A Novel Method for Synthesis of Sulfonated SBS Ionomers by Ring-Opening Reaction of Epoxidized SBS, Their Characterization, Properties, and Blends

Abstract

A novel method for synthesis of sulfonated ionomer of (styrene-butadiene-styrene) triblock copolymer (SBS) is developed. SBS is first epoxidized by performic acid formed in situ, followed by ring-opening reaction with an aqueous solution of NaHSO3. The optimum conditions for ring-opening reaction of the epoxidized SBS with aqueous solution of NaHSO3 and some properties of the ionomer are studied. It has been found that during the ring-opening reaction phase transfer catalyst, ring-opening catalyst, and a pH regulator are necessary to raise the conversion of epoxy groups to ionic groups. The product is characterized with FTIR spectrophotometry and transmission electron microscopy (TEM) to be the sulfonated ionomer with ionic domains about 5 nm in diameter. With increasing ionic groups, the water absorbency of the ionomer and the dilute solution viscosity of the ionomer increase, whereas the oil absorbency decreases.

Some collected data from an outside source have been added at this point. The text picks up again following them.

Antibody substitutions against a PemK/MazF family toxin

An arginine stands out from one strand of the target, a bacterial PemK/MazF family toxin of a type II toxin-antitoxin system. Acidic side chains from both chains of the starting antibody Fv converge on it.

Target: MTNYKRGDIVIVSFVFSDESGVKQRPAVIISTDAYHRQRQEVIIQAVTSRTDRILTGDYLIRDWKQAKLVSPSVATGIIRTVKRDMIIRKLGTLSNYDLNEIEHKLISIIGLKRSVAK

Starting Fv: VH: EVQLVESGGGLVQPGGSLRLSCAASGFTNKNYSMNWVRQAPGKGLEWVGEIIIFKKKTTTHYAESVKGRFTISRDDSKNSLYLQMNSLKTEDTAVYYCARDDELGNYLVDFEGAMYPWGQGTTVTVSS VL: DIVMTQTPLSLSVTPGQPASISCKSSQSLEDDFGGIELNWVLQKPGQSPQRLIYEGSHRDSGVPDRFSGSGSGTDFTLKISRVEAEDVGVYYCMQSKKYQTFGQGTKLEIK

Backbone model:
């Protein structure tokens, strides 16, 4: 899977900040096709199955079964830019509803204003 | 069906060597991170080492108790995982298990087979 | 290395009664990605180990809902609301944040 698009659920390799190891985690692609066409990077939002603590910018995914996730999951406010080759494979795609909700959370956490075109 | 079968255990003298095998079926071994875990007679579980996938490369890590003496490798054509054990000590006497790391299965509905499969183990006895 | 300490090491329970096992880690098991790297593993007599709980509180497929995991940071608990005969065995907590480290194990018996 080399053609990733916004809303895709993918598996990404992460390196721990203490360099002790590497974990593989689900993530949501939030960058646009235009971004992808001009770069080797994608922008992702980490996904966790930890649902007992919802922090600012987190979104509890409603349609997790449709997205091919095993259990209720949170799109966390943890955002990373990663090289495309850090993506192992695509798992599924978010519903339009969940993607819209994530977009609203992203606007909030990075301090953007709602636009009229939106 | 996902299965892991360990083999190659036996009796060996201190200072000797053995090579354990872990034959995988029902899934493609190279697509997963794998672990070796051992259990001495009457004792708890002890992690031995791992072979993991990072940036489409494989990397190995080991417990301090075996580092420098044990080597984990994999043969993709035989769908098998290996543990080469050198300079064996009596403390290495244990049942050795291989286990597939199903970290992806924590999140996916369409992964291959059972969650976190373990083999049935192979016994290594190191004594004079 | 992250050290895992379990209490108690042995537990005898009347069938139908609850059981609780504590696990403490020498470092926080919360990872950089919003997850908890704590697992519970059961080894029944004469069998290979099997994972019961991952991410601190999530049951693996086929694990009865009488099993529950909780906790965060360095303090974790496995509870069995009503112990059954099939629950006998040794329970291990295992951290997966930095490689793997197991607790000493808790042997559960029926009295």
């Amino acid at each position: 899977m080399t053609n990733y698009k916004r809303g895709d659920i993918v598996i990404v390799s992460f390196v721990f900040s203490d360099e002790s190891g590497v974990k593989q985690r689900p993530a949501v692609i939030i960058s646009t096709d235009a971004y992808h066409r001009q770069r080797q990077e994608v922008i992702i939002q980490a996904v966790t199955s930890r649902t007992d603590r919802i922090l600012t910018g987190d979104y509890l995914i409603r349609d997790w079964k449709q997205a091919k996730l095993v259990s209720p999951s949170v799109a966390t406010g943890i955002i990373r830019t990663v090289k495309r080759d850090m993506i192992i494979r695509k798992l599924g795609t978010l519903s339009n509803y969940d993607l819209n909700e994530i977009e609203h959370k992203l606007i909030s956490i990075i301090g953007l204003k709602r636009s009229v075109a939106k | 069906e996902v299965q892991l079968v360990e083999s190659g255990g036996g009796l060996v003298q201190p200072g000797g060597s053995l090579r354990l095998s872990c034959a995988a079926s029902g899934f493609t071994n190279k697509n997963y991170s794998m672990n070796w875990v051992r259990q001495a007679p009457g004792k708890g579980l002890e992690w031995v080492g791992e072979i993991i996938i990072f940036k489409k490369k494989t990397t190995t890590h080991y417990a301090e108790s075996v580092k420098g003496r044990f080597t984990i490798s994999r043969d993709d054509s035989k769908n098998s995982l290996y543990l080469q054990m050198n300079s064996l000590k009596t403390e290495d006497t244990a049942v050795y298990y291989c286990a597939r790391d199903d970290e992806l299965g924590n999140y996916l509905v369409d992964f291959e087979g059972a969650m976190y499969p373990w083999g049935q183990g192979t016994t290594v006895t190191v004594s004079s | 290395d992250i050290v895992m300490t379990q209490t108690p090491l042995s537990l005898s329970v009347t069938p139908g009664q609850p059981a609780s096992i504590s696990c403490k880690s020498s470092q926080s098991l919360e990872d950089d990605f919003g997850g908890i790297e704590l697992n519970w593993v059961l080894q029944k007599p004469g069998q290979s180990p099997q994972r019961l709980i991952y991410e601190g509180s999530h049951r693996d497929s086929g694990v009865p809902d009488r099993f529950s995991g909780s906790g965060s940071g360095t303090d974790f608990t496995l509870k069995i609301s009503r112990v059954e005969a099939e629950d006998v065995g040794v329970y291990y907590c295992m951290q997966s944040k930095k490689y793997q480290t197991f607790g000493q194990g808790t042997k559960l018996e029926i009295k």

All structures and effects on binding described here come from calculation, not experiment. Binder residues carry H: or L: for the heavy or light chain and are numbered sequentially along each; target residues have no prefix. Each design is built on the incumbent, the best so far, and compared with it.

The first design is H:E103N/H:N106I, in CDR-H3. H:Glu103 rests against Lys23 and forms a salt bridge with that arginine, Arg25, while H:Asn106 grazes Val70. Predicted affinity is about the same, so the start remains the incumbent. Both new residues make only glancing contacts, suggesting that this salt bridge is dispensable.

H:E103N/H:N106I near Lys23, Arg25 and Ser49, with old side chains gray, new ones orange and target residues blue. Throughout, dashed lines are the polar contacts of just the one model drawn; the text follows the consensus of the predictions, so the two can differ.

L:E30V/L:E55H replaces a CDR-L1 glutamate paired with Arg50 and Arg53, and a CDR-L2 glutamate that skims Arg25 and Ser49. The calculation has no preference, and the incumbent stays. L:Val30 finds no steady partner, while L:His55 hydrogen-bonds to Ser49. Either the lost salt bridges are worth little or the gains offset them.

The ionomer behaves as thermoplastic elastomer in the presence of zinc stearate as ionic plasticizer. The tensile strength and ultimate elongation of the sodium ionomers are higher than those of the original SBS and both increase with zinc stearate below 10 wt% and with ionic group content up to about 1 mmol/g. When the ionomer is blended with crystalline polypropylene, a synergistic effect occurs with respect to the tensile strength. The ionomer can act as a compatibilizer for blending equal weight of SBS and oil-resistant chlorohydrin rubber. In the presence of 3% ionomer, the blend exhibits much better mechanical properties and solvent resistance than the blend without the ionomer. The blend of equal weight of SBS and CHR compatibilized by the ionomer behaves as an oil resistant thermoplastic elastomer. Scanning electron micrographs of the blends with or without the ionomer indicate the increased compatibility between the two components in the presence of the ionomer.